Records shown:
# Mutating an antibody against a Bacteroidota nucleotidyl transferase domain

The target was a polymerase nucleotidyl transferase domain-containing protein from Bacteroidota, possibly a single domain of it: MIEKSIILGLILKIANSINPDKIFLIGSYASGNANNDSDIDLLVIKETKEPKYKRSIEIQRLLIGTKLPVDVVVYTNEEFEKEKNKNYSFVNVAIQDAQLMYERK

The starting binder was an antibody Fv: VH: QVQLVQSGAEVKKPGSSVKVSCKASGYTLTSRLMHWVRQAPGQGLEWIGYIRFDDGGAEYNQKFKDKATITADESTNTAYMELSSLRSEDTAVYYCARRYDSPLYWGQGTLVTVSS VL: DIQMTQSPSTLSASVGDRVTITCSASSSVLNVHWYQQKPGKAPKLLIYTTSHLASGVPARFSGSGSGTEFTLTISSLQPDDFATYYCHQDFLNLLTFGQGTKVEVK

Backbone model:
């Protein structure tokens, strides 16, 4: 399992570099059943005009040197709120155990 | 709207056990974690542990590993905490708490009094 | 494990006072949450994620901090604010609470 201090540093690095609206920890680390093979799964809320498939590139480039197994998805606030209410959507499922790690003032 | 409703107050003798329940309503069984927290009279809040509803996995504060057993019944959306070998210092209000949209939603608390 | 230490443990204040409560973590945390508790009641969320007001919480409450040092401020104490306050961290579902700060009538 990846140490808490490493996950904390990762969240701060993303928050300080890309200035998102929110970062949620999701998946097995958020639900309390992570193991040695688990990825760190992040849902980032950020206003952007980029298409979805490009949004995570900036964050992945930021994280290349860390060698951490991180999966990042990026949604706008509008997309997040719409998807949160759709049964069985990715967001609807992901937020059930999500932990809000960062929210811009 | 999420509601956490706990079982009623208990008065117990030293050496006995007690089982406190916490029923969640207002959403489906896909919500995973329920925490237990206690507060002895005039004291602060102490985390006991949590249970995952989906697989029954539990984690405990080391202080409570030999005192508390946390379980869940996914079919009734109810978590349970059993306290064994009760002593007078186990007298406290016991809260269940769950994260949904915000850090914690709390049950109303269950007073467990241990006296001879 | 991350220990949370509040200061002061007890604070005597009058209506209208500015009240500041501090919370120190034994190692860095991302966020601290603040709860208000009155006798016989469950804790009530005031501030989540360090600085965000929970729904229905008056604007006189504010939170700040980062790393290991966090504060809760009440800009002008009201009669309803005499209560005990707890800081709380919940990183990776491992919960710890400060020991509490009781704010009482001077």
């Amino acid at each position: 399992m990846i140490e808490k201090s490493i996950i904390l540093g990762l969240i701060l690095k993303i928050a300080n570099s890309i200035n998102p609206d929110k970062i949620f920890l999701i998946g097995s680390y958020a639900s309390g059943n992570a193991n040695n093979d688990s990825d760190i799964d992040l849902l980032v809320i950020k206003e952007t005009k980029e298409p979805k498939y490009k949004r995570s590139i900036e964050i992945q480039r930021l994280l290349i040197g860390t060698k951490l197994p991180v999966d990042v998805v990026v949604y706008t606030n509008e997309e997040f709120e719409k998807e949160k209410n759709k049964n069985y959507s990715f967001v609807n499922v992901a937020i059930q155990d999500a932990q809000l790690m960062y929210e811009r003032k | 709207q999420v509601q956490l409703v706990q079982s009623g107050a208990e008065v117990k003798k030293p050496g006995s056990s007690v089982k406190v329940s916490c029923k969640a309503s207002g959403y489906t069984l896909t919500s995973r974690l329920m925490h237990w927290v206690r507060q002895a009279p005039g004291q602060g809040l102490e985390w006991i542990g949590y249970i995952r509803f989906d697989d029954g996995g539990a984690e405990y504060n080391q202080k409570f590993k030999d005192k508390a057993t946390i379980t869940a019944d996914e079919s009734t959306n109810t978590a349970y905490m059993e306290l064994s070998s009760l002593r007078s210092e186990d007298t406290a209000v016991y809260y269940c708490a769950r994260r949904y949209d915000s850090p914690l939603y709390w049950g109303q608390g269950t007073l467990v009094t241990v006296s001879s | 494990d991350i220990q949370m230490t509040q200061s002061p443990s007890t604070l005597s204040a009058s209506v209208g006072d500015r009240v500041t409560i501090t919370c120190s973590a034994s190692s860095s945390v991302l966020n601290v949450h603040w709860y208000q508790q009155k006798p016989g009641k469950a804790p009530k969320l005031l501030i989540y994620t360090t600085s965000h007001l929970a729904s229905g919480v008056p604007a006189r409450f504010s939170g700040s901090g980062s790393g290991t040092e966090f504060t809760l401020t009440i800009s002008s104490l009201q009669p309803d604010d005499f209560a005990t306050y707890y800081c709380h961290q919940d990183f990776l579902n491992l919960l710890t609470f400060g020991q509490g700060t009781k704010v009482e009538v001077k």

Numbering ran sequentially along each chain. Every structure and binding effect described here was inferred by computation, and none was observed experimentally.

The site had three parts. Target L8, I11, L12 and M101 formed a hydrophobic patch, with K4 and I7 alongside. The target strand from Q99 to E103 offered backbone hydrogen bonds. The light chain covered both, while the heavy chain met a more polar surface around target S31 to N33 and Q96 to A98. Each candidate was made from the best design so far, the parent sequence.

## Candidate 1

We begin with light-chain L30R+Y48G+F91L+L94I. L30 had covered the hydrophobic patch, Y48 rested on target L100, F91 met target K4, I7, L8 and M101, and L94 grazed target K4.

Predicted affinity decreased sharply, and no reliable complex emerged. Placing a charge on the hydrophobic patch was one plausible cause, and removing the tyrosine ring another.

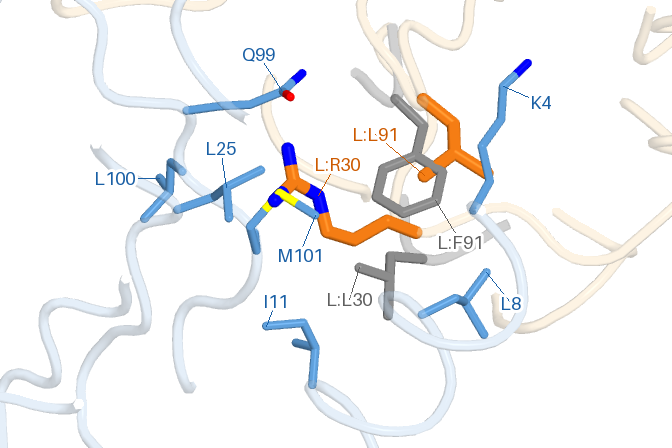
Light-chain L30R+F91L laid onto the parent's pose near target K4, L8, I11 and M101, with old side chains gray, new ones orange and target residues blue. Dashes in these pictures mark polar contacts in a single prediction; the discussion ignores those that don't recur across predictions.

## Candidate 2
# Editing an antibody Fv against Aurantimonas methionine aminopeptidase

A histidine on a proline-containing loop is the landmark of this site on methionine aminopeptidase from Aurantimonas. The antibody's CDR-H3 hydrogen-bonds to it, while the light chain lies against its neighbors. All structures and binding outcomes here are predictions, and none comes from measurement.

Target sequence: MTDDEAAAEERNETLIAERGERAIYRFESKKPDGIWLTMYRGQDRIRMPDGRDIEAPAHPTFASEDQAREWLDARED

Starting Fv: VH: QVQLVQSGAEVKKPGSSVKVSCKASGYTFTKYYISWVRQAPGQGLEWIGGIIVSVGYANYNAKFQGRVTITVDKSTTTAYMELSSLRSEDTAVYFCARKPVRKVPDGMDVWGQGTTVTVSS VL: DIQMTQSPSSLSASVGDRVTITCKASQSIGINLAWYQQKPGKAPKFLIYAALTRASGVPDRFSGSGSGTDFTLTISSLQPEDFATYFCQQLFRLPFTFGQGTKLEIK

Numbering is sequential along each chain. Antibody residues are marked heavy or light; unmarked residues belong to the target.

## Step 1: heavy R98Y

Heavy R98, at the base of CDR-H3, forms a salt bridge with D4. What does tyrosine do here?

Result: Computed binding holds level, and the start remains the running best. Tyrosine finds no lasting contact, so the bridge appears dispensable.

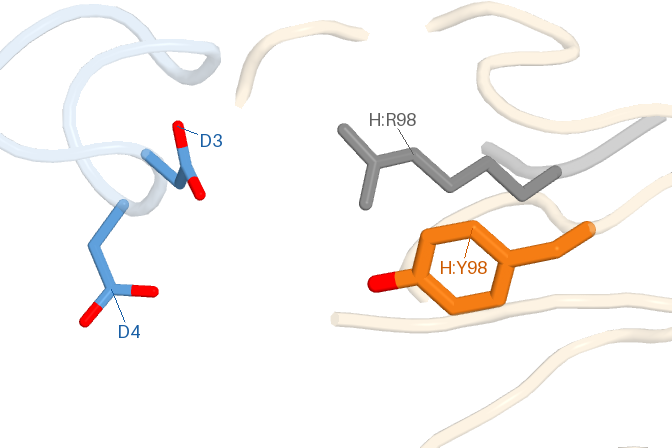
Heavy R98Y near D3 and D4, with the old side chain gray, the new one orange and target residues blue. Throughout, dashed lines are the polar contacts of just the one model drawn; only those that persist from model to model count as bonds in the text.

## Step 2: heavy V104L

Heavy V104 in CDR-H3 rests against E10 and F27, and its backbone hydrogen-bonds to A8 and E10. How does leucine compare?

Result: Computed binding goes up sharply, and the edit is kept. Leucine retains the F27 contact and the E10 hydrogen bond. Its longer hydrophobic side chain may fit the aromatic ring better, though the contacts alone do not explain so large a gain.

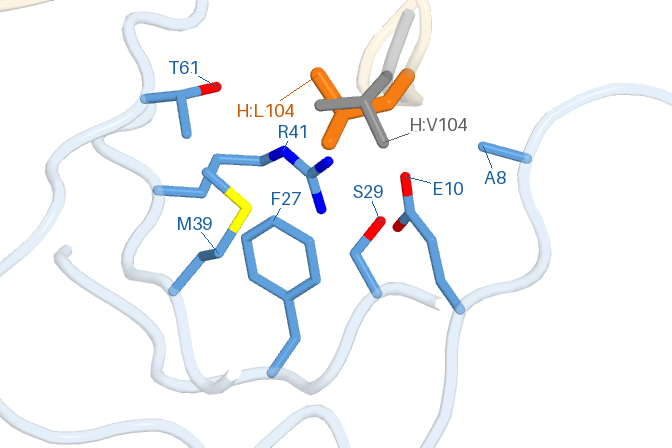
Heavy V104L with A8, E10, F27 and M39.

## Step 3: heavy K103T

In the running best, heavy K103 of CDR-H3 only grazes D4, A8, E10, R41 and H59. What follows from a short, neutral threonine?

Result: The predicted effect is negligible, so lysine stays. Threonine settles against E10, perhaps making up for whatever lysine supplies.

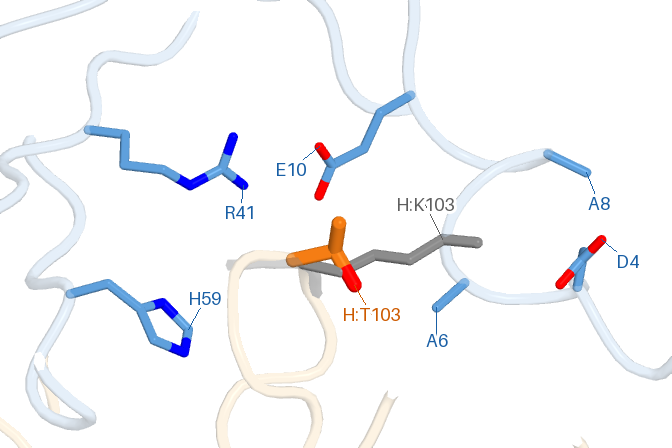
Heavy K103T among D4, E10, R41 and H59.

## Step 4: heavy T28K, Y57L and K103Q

Assigned task: Only lines holding "those" are wanted; copy all of them from the listing.

Answer to the exercise:
Light-chain L30R+F91L laid onto the parent's pose near target K4, L8, I11 and M101, with old side chains gray, new ones orange and target residues blue. Dashes in these pictures mark polar contacts in a single prediction; the discussion ignores those that don't recur across predictions.
Heavy R98Y near D3 and D4, with the old side chain gray, the new one orange and target residues blue. Throughout, dashed lines are the polar contacts of just the one model drawn; only those that persist from model to model count as bonds in the text.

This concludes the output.